Extracted data entries:
────────────────────────────────────────

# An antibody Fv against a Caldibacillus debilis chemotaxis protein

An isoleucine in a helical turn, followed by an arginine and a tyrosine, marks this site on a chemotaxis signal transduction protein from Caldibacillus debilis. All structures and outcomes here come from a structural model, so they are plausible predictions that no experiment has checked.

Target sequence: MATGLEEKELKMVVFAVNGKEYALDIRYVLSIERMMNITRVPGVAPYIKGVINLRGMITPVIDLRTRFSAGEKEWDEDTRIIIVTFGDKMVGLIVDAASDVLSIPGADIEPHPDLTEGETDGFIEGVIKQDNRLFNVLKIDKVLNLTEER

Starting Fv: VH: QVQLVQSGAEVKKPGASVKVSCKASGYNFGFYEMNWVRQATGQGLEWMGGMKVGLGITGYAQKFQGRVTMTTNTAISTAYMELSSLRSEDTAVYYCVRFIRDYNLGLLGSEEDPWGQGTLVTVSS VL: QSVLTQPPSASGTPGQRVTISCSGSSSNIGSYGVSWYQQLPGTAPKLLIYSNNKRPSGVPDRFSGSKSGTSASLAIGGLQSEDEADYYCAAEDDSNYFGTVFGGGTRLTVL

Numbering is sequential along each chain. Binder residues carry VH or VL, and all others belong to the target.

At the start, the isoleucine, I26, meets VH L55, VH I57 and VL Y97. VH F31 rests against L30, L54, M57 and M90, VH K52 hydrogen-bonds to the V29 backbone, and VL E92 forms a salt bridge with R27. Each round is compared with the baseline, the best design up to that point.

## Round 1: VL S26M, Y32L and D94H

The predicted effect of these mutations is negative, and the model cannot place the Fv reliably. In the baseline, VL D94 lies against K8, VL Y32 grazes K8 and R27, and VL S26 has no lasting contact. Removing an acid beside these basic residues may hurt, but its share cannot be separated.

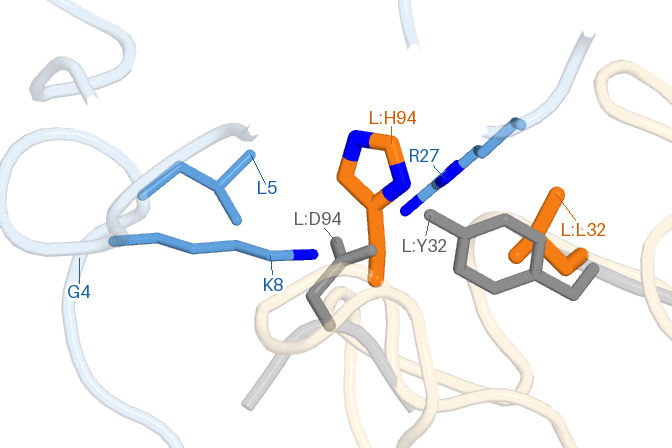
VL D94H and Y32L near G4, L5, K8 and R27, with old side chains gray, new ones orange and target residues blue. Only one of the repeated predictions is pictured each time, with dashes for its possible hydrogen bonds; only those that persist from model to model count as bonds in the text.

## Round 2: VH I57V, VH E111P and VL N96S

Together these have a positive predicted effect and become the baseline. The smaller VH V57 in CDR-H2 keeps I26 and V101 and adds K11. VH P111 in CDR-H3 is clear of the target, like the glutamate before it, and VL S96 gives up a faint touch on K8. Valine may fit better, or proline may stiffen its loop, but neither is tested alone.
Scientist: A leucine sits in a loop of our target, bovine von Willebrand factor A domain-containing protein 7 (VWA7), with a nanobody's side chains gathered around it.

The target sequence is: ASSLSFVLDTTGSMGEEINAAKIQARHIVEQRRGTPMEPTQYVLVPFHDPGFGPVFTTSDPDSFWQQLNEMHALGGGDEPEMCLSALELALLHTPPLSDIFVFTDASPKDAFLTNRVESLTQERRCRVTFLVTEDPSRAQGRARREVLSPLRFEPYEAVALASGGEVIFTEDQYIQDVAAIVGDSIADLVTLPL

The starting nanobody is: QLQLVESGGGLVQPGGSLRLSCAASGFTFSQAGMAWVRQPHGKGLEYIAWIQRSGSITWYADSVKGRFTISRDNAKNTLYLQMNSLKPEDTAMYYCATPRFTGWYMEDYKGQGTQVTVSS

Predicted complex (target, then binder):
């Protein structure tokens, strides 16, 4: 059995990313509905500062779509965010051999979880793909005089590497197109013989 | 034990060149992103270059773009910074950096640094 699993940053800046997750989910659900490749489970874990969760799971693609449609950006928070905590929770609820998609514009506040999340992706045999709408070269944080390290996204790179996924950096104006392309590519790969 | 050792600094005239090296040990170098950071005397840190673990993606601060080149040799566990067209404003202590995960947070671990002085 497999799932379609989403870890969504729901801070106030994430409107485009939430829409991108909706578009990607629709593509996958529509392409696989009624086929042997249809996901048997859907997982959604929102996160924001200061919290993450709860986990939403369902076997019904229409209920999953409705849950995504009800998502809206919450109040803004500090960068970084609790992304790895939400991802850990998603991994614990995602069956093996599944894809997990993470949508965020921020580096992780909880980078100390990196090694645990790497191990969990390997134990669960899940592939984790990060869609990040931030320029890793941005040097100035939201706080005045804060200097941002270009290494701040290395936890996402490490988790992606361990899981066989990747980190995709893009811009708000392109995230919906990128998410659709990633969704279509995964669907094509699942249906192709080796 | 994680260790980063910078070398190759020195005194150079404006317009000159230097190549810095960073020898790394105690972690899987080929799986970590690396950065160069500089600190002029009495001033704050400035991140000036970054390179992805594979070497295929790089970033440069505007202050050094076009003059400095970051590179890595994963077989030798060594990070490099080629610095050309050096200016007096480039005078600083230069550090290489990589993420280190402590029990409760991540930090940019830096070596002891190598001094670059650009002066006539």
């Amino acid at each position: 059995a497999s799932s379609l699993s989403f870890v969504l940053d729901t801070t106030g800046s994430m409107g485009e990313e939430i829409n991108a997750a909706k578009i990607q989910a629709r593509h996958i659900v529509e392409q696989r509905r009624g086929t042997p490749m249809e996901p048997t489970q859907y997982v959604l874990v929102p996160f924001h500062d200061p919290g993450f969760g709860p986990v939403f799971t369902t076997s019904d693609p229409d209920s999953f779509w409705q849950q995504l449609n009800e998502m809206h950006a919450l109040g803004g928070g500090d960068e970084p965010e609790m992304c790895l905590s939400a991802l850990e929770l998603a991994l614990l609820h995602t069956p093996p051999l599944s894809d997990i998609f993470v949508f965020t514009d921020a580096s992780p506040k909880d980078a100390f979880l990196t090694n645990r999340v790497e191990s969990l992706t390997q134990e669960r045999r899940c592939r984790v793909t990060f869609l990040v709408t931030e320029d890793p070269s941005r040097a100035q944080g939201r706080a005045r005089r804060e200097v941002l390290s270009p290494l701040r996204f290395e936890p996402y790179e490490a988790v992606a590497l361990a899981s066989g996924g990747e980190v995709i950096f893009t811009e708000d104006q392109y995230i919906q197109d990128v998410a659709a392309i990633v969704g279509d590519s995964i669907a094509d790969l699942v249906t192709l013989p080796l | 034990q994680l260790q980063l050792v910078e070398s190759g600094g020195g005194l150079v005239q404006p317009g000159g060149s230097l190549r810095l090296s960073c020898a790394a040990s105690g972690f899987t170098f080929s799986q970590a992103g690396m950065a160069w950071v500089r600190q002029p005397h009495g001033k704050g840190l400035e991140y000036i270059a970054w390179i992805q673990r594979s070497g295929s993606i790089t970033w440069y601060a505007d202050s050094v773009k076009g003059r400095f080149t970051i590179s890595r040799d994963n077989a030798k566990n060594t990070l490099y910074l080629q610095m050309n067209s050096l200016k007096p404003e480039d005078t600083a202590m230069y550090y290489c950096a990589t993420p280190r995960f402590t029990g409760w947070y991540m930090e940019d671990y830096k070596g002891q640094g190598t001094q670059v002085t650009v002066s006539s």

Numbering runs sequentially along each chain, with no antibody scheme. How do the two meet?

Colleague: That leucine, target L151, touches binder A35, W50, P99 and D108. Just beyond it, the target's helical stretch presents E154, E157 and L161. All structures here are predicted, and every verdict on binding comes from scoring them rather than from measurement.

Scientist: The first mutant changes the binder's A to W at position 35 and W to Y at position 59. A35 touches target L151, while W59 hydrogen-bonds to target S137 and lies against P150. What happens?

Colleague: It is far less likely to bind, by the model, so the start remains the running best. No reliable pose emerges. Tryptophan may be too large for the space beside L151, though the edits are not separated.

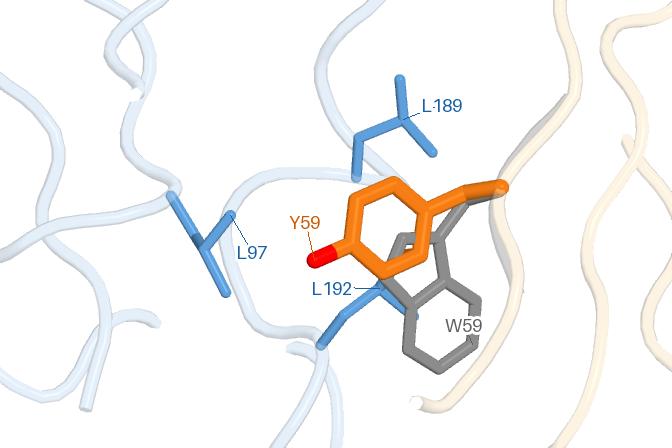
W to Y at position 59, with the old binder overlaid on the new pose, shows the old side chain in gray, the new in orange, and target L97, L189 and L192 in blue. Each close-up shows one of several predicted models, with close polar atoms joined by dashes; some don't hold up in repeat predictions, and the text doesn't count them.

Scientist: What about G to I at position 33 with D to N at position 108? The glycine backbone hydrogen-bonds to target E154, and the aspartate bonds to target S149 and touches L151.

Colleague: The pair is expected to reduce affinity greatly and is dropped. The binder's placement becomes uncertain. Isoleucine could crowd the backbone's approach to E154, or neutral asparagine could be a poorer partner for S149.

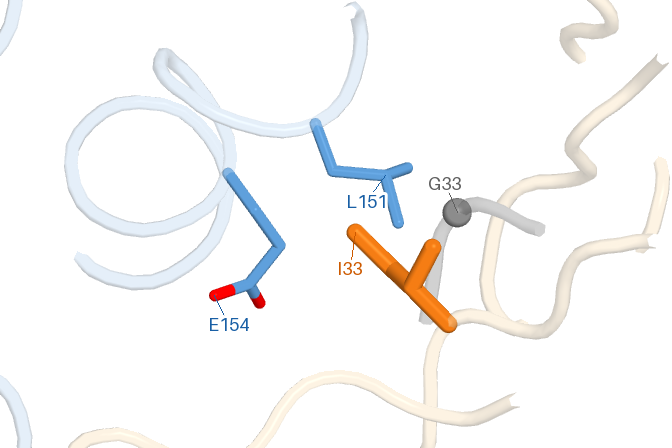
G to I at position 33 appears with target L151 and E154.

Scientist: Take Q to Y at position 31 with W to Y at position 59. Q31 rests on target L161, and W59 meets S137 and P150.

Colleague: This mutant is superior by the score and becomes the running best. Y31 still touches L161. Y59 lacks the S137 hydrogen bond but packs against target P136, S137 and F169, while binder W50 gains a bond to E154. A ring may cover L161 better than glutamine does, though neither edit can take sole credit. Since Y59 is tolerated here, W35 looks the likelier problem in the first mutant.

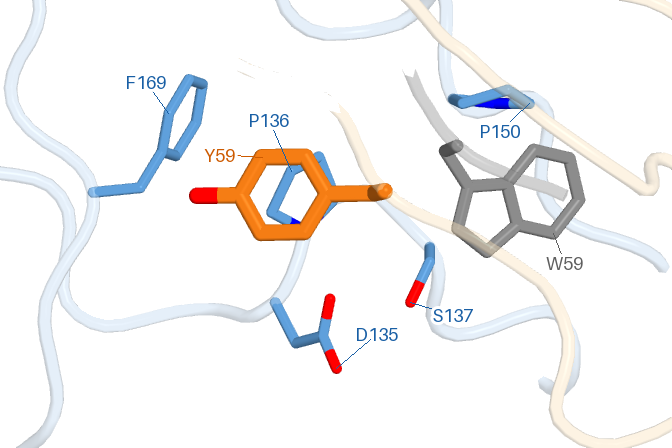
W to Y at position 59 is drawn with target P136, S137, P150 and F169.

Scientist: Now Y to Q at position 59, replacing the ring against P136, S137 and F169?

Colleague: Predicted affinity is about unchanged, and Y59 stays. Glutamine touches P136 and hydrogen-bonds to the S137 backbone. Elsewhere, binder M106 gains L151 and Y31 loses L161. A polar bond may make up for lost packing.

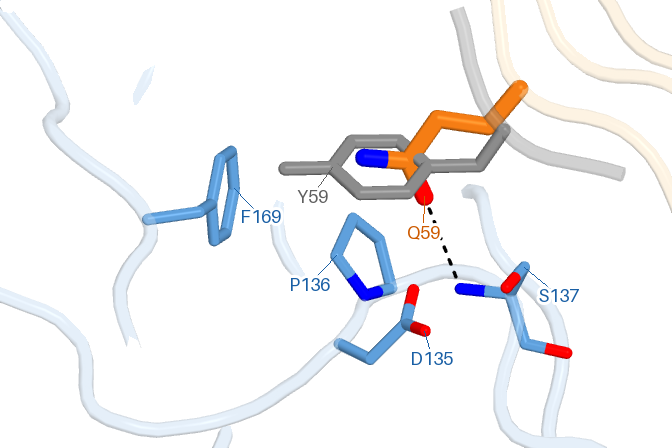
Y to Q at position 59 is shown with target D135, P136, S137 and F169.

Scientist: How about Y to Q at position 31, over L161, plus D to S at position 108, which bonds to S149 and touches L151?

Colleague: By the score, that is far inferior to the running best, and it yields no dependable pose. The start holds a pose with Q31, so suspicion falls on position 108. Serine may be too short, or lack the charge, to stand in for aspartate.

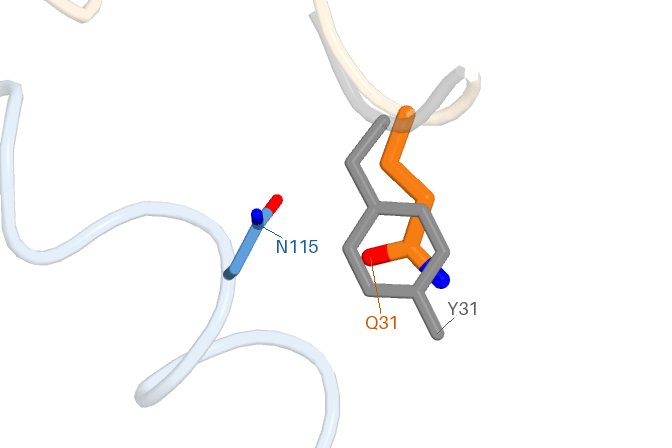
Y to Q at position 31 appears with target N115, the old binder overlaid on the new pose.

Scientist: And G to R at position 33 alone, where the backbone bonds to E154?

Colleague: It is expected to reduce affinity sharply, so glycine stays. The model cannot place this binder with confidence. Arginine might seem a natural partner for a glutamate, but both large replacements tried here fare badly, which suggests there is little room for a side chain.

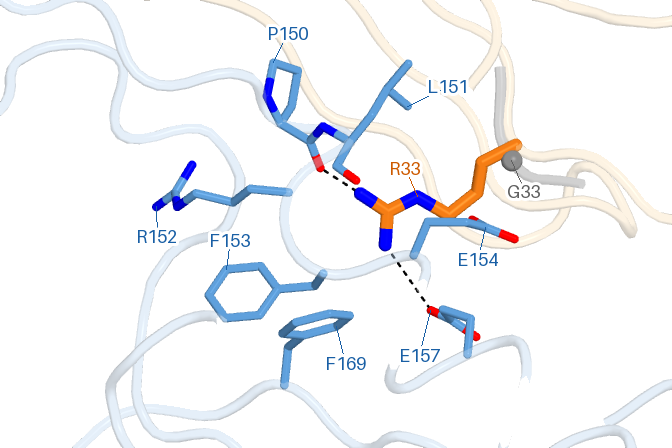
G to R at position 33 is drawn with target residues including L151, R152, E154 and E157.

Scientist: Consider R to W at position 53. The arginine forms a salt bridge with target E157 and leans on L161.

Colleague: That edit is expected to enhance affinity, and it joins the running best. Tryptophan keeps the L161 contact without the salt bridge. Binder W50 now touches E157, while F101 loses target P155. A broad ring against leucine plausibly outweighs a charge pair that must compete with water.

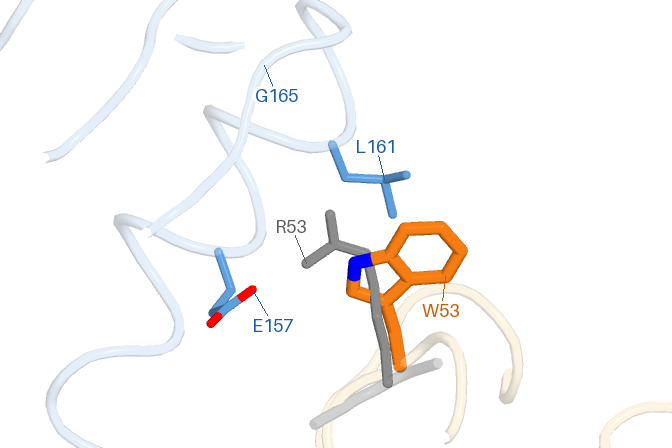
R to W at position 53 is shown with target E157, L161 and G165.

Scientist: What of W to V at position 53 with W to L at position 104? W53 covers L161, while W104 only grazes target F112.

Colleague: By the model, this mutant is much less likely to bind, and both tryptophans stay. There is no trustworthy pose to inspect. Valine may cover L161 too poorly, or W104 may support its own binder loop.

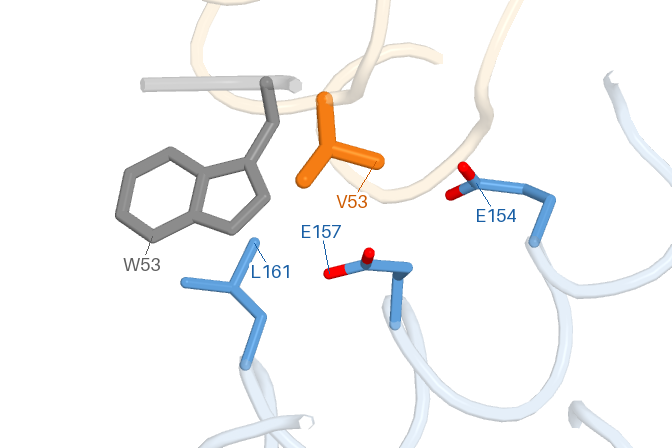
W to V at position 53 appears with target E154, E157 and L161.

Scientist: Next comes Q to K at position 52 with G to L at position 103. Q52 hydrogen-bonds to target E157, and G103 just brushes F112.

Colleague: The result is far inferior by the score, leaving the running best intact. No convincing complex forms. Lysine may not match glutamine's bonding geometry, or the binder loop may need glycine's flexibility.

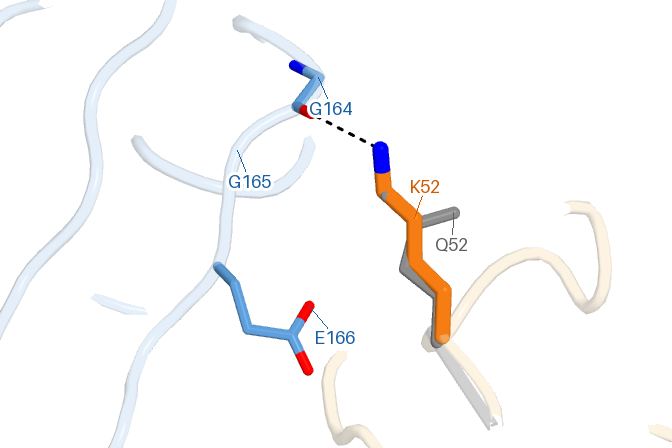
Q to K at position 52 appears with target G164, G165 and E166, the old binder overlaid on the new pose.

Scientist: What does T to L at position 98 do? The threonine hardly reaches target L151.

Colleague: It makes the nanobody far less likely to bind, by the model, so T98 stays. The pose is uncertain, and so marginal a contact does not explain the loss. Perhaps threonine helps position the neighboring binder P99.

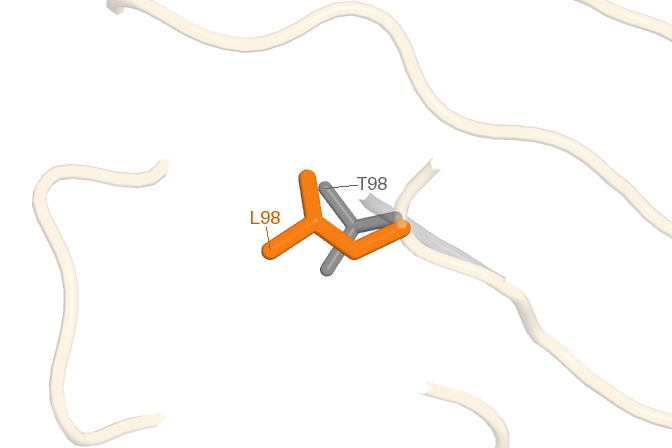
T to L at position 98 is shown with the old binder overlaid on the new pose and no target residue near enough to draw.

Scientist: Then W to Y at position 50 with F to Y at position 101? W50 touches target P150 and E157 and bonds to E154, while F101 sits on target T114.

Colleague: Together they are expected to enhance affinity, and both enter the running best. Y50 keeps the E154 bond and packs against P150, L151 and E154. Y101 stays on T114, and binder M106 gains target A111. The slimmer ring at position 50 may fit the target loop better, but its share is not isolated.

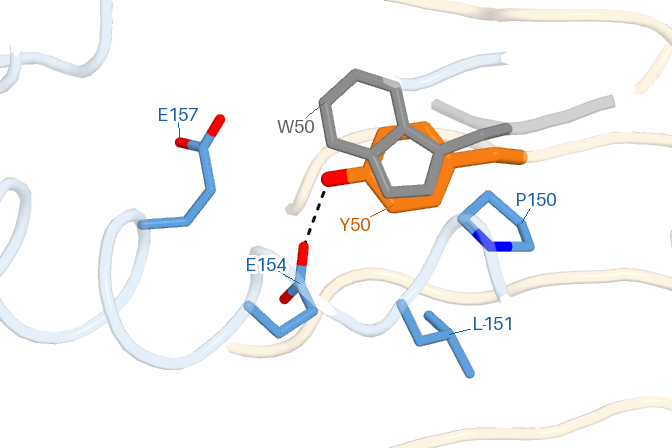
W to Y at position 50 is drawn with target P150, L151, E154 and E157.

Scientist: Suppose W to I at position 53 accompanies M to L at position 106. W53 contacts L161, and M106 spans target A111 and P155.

────────────────────────────────────────

Starting with the line that has "Colleague: This mutant" and ending with the line that has "Scientist: Now Y", repeat the lines above exactly, omitting every picture.

Colleague: This mutant is superior by the score and becomes the running best. Y31 still touches L161. Y59 lacks the S137 hydrogen bond but packs against target P136, S137 and F169, while binder W50 gains a bond to E154. A ring may cover L161 better than glutamine does, though neither edit can take sole credit. Since Y59 is tolerated here, W35 looks the likelier problem in the first mutant.

W to Y at position 59 is drawn with target P136, S137, P150 and F169.

Scientist: Now Y to Q at position 59, replacing the ring against P136, S137 and F169?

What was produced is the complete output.